Para recuperarse, pues, Cambiemos, Juntos por el Cambio o Juntos tendría que consolidarse como una amalgama coherente dispuesta a comprometerse con un programa bien definido que sea a un tiempo realista y electoralmente aceptable. Lograrlo no les sería nada fácil. Son tan graves las distorsiones estructurales del país que para todos es muy tentador tratar de esconderse detrás de banalidades moralizadoras y alusiones a la superioridad ética propia pero, por desgracia, en las circunstancias actuales comportarse así es puro escapismo.

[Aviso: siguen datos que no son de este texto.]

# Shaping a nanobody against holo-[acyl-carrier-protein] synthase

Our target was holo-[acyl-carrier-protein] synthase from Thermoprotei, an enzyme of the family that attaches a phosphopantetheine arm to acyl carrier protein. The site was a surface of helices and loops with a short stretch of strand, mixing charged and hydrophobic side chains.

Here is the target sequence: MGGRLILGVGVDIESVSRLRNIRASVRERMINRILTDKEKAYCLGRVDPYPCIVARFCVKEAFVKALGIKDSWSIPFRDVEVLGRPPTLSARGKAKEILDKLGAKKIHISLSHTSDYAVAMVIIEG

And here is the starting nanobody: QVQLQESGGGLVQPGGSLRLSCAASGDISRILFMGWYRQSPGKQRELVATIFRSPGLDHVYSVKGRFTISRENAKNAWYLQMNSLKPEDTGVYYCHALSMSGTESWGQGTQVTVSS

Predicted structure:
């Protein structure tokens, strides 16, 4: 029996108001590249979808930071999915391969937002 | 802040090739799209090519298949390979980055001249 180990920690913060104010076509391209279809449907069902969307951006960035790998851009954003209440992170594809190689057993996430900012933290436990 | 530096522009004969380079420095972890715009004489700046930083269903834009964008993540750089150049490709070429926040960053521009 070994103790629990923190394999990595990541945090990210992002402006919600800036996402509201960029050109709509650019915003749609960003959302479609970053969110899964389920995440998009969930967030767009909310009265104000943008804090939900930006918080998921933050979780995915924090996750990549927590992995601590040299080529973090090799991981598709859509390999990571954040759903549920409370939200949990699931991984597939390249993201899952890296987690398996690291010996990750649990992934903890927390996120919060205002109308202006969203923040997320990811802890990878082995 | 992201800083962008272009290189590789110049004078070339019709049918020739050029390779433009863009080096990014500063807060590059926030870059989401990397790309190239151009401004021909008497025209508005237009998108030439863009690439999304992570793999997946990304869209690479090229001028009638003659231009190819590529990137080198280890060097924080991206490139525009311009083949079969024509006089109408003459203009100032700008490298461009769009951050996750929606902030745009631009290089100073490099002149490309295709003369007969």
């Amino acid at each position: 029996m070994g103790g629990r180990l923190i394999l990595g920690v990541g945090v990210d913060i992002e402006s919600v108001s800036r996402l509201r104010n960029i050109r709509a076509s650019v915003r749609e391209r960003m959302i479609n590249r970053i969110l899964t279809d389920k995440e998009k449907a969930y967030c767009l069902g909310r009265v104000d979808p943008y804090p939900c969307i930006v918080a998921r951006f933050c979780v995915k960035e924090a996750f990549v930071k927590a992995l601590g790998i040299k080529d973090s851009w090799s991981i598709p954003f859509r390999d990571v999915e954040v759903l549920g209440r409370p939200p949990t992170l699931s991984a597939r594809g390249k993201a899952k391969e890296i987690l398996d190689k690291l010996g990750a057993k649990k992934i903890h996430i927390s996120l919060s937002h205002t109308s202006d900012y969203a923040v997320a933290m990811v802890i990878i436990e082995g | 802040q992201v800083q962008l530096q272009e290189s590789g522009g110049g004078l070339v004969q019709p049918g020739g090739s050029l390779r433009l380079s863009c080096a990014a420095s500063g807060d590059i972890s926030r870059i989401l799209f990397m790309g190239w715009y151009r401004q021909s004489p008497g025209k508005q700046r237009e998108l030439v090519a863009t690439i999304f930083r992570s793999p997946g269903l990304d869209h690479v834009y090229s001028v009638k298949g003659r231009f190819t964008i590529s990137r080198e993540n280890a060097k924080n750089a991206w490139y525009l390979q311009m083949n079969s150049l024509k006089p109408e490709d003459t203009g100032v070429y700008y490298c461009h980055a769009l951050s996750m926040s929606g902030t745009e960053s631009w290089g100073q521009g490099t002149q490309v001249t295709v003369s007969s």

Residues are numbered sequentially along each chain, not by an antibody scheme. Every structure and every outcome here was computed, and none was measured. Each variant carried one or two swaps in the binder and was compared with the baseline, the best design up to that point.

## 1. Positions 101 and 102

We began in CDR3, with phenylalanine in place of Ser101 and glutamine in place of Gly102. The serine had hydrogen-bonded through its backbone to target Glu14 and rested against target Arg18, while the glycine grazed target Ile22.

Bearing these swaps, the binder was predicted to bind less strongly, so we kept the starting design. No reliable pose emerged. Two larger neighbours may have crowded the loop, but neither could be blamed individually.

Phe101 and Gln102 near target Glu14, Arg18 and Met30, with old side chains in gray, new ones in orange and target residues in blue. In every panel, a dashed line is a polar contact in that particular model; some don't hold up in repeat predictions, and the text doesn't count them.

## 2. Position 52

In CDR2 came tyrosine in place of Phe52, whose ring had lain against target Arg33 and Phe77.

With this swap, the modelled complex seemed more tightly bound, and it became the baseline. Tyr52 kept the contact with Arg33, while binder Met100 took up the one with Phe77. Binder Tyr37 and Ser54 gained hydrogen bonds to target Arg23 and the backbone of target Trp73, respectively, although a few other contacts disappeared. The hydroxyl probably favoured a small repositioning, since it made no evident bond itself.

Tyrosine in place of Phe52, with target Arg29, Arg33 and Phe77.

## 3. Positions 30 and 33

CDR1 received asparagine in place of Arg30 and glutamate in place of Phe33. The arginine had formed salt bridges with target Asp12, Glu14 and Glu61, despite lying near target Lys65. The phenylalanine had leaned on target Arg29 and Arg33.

También lo es que los políticos procuren aislarse de la sociedad que en buena lógica les corresponde servir, dedicándose a aprovechar las oportunidades para conservar y, si es posible, hacer más valiosas las muchas “conquistas” propias, de ahí la pasión que tantos comparten por los cargos. La estrategia de Alberto Fernández es sencilla; consiste en surfear la crisis y esperar que la oposición siga cometiendo errores, sean graves o sólo deslices verbales que los kirchneristas puedan aprovechar para convencer al electorado de que los líderes opositores son tan malos, o incluso peores, que ellos mismos. ¿Funcionará? Es posible, ya que a menos que Mauricio Macri, Horacio Rodríguez Larreta, Patricio Bullrich, Gerardo Morales, Martín Lousteau y los demás consigan manejar con eficacia su propio “espacio”, sería difícil creerlos capaces de dar a la Argentina el gobierno que tan claramente necesita. Como es el caso en casi todas las demás democracias, pues, hasta nuevo aviso el país tendrá que conformarse con el mal menor, o sea, con lo que hay, por mediocre que esto sea desde el punto de vista de quienes quisieran creer que merecen mucho más.